As already noted, the impaired immune status does not contribute to severity of disease [8]. Nevertheless, López-Aldeguer et al. Found that "low CD4 lymphocytes correlated with longer hospitalization and bacterial infections [14]". López-Aldeguer et al. Also mentioned that "early oseltamivir treatment reduced severe symptoms [14]" Therefore, the earlier treatment is still warranted for any HIV infected patients [7,8]. Indeed, the early treatment should be given in any cases of swine flu regardless of HIV status [1,2]. Focusing on outcomes of oseltamivir treatment, according to a recent review, "most HIV-infected individuals recovered without major consequence [15]." However, Sheth et al. Noted that susceptibility to swine flu virus infection and severity of influenza illness did not increase in HIV-infected cases that had no advanced immunosuppression or comorbid conditions [16]. According to the observation by Ormsby et al., swine flu is usually more severe in HIV infected patients with late and advanced disease than those ones receiving standard antiretroviral therapy with good disease control [17]. Hence, the management of other comorbid conditions has to be included in the management plan of HIV infection with swine flu.

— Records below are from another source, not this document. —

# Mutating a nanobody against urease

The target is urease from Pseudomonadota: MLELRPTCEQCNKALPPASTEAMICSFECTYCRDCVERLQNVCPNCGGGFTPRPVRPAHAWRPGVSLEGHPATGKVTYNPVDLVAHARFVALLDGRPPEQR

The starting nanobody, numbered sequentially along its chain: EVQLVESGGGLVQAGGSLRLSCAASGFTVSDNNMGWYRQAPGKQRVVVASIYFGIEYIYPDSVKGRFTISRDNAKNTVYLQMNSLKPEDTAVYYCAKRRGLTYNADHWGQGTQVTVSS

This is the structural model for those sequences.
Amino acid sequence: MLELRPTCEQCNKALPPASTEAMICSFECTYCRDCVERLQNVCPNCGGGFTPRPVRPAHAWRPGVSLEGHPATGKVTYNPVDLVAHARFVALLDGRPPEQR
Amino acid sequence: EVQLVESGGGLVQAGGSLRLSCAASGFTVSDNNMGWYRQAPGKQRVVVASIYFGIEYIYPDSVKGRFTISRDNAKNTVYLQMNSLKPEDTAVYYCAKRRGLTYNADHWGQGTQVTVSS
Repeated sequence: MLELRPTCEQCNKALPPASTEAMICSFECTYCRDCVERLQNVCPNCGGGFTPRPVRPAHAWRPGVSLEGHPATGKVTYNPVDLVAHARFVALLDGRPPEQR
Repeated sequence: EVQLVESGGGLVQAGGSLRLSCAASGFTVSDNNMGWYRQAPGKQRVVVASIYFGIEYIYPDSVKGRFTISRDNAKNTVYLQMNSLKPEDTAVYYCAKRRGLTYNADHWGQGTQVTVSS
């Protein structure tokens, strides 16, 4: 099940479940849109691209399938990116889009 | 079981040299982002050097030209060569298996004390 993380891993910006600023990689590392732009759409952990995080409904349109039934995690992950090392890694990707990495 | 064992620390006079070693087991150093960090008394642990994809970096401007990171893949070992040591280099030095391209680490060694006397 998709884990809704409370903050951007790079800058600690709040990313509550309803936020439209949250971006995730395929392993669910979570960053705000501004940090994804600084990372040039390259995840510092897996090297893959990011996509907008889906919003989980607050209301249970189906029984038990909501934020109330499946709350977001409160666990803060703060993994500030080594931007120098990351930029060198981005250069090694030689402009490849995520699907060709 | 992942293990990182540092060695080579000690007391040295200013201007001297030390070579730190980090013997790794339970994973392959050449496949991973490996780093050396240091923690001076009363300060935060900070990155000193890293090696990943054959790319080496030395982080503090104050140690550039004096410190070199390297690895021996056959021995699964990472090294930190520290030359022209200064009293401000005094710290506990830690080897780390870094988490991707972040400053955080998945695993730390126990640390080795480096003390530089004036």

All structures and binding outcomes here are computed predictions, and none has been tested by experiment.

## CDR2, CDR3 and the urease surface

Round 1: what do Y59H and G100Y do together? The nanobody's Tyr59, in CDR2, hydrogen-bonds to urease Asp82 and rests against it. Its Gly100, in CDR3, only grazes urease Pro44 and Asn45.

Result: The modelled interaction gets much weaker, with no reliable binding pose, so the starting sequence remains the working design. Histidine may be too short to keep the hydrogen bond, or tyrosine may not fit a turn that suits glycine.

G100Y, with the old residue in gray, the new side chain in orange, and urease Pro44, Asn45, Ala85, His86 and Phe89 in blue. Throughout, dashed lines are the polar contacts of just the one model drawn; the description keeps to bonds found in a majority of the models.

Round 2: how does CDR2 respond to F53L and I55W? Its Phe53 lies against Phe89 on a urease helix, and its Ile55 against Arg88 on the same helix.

In clinical practice, swine flu can be seen in HIV infected cases with no doubt. There are some reported cases of HIV patients getting swine flu infection, which do not show a worse prognosis comparing to that of non-HIV patients. The author further suggested that not only suspected concurrent HIN infection in HIV infected patients should get early treatment but also awareness on misdiagnosis of influenza in HIV with other influenza like diseases is needed. Due to the impaired immunity, early diagnosis and prompt treatment for swine flu in HIV infected cases is required. As proposed by Ormsby et al. [17], standard antiretroviral therapy should be considered for all cases aiming at good outcome.